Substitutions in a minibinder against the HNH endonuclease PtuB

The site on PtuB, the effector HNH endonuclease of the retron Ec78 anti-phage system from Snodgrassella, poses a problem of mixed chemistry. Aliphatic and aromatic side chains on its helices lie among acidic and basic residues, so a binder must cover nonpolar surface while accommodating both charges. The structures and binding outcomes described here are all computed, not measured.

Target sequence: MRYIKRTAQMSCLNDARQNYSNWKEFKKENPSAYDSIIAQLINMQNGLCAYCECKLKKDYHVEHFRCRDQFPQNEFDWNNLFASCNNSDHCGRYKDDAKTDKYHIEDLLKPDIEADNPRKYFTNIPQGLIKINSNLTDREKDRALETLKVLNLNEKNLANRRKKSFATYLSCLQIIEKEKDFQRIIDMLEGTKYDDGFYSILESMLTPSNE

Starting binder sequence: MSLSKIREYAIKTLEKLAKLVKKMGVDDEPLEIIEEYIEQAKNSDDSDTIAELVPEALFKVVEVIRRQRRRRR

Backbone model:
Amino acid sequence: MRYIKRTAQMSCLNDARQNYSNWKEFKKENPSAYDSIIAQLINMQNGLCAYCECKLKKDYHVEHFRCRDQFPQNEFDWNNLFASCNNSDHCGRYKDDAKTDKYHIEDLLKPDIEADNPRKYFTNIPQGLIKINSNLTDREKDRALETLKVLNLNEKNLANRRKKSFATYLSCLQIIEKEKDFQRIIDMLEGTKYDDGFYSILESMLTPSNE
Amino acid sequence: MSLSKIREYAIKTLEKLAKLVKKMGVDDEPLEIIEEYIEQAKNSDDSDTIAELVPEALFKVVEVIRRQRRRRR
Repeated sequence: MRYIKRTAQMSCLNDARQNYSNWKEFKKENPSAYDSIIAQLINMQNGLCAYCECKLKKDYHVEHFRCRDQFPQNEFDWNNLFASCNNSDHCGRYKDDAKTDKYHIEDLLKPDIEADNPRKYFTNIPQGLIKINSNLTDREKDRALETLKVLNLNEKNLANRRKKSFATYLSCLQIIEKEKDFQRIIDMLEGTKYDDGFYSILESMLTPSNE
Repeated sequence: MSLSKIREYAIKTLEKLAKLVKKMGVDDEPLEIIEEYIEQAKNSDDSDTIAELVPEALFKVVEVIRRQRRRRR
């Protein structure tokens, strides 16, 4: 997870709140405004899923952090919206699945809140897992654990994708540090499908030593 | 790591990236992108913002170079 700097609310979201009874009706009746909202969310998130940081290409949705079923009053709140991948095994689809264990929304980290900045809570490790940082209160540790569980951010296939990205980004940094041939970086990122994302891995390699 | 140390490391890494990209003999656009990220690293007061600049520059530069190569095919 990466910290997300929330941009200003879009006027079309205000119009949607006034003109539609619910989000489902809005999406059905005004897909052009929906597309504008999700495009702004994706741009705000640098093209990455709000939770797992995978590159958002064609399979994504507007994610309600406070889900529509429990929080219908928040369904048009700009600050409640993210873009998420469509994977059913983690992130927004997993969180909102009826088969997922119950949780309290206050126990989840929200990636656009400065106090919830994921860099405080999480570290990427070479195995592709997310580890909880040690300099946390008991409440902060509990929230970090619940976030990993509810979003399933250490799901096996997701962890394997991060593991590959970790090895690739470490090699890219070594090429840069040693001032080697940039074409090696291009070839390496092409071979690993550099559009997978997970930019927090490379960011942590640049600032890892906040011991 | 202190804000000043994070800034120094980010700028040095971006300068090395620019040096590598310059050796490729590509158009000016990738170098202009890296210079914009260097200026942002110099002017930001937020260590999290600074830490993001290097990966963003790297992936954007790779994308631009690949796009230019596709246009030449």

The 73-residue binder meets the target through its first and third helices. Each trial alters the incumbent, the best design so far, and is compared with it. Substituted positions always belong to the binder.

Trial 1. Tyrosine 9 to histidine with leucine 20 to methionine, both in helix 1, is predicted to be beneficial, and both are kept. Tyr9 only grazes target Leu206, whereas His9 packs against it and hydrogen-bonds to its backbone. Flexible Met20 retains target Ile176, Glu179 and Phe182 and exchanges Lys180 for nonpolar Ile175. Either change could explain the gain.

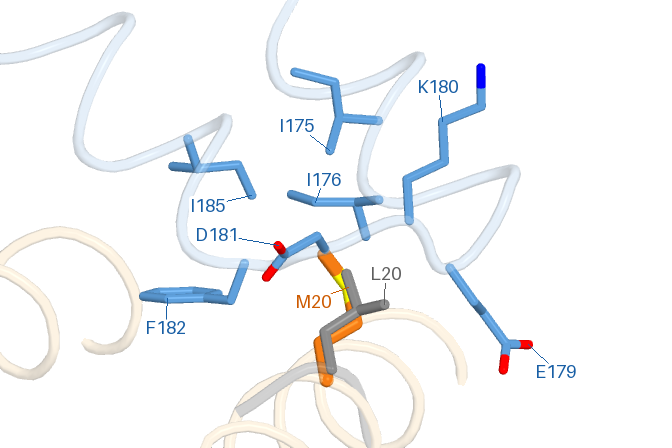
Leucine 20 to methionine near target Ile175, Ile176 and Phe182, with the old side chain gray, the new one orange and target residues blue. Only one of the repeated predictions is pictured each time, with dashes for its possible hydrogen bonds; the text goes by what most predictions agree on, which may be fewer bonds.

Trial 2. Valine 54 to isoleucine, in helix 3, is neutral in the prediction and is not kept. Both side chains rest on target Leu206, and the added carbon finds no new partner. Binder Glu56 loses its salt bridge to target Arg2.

_ _ _ _ _

_Requirement_
The material above is to be output exactly, with each picture left out.

_Task solution_
Substitutions in a minibinder against the HNH endonuclease PtuB

The site on PtuB, the effector HNH endonuclease of the retron Ec78 anti-phage system from Snodgrassella, poses a problem of mixed chemistry. Aliphatic and aromatic side chains on its helices lie among acidic and basic residues, so a binder must cover nonpolar surface while accommodating both charges. The structures and binding outcomes described here are all computed, not measured.

Target sequence: MRYIKRTAQMSCLNDARQNYSNWKEFKKENPSAYDSIIAQLINMQNGLCAYCECKLKKDYHVEHFRCRDQFPQNEFDWNNLFASCNNSDHCGRYKDDAKTDKYHIEDLLKPDIEADNPRKYFTNIPQGLIKINSNLTDREKDRALETLKVLNLNEKNLANRRKKSFATYLSCLQIIEKEKDFQRIIDMLEGTKYDDGFYSILESMLTPSNE

Starting binder sequence: MSLSKIREYAIKTLEKLAKLVKKMGVDDEPLEIIEEYIEQAKNSDDSDTIAELVPEALFKVVEVIRRQRRRRR

Backbone model:
Amino acid sequence: MRYIKRTAQMSCLNDARQNYSNWKEFKKENPSAYDSIIAQLINMQNGLCAYCECKLKKDYHVEHFRCRDQFPQNEFDWNNLFASCNNSDHCGRYKDDAKTDKYHIEDLLKPDIEADNPRKYFTNIPQGLIKINSNLTDREKDRALETLKVLNLNEKNLANRRKKSFATYLSCLQIIEKEKDFQRIIDMLEGTKYDDGFYSILESMLTPSNE
Amino acid sequence: MSLSKIREYAIKTLEKLAKLVKKMGVDDEPLEIIEEYIEQAKNSDDSDTIAELVPEALFKVVEVIRRQRRRRR
Repeated sequence: MRYIKRTAQMSCLNDARQNYSNWKEFKKENPSAYDSIIAQLINMQNGLCAYCECKLKKDYHVEHFRCRDQFPQNEFDWNNLFASCNNSDHCGRYKDDAKTDKYHIEDLLKPDIEADNPRKYFTNIPQGLIKINSNLTDREKDRALETLKVLNLNEKNLANRRKKSFATYLSCLQIIEKEKDFQRIIDMLEGTKYDDGFYSILESMLTPSNE
Repeated sequence: MSLSKIREYAIKTLEKLAKLVKKMGVDDEPLEIIEEYIEQAKNSDDSDTIAELVPEALFKVVEVIRRQRRRRR
């Protein structure tokens, strides 16, 4: 997870709140405004899923952090919206699945809140897992654990994708540090499908030593 | 790591990236992108913002170079 700097609310979201009874009706009746909202969310998130940081290409949705079923009053709140991948095994689809264990929304980290900045809570490790940082209160540790569980951010296939990205980004940094041939970086990122994302891995390699 | 140390490391890494990209003999656009990220690293007061600049520059530069190569095919 990466910290997300929330941009200003879009006027079309205000119009949607006034003109539609619910989000489902809005999406059905005004897909052009929906597309504008999700495009702004994706741009705000640098093209990455709000939770797992995978590159958002064609399979994504507007994610309600406070889900529509429990929080219908928040369904048009700009600050409640993210873009998420469509994977059913983690992130927004997993969180909102009826088969997922119950949780309290206050126990989840929200990636656009400065106090919830994921860099405080999480570290990427070479195995592709997310580890909880040690300099946390008991409440902060509990929230970090619940976030990993509810979003399933250490799901096996997701962890394997991060593991590959970790090895690739470490090699890219070594090429840069040693001032080697940039074409090696291009070839390496092409071979690993550099559009997978997970930019927090490379960011942590640049600032890892906040011991 | 202190804000000043994070800034120094980010700028040095971006300068090395620019040096590598310059050796490729590509158009000016990738170098202009890296210079914009260097200026942002110099002017930001937020260590999290600074830490993001290097990966963003790297992936954007790779994308631009690949796009230019596709246009030449």

The 73-residue binder meets the target through its first and third helices. Each trial alters the incumbent, the best design so far, and is compared with it. Substituted positions always belong to the binder.

Trial 1. Tyrosine 9 to histidine with leucine 20 to methionine, both in helix 1, is predicted to be beneficial, and both are kept. Tyr9 only grazes target Leu206, whereas His9 packs against it and hydrogen-bonds to its backbone. Flexible Met20 retains target Ile176, Glu179 and Phe182 and exchanges Lys180 for nonpolar Ile175. Either change could explain the gain.

Leucine 20 to methionine near target Ile175, Ile176 and Phe182, with the old side chain gray, the new one orange and target residues blue. Only one of the repeated predictions is pictured each time, with dashes for its possible hydrogen bonds; the text goes by what most predictions agree on, which may be fewer bonds.

Trial 2. Valine 54 to isoleucine, in helix 3, is neutral in the prediction and is not kept. Both side chains rest on target Leu206, and the added carbon finds no new partner. Binder Glu56 loses its salt bridge to target Arg2.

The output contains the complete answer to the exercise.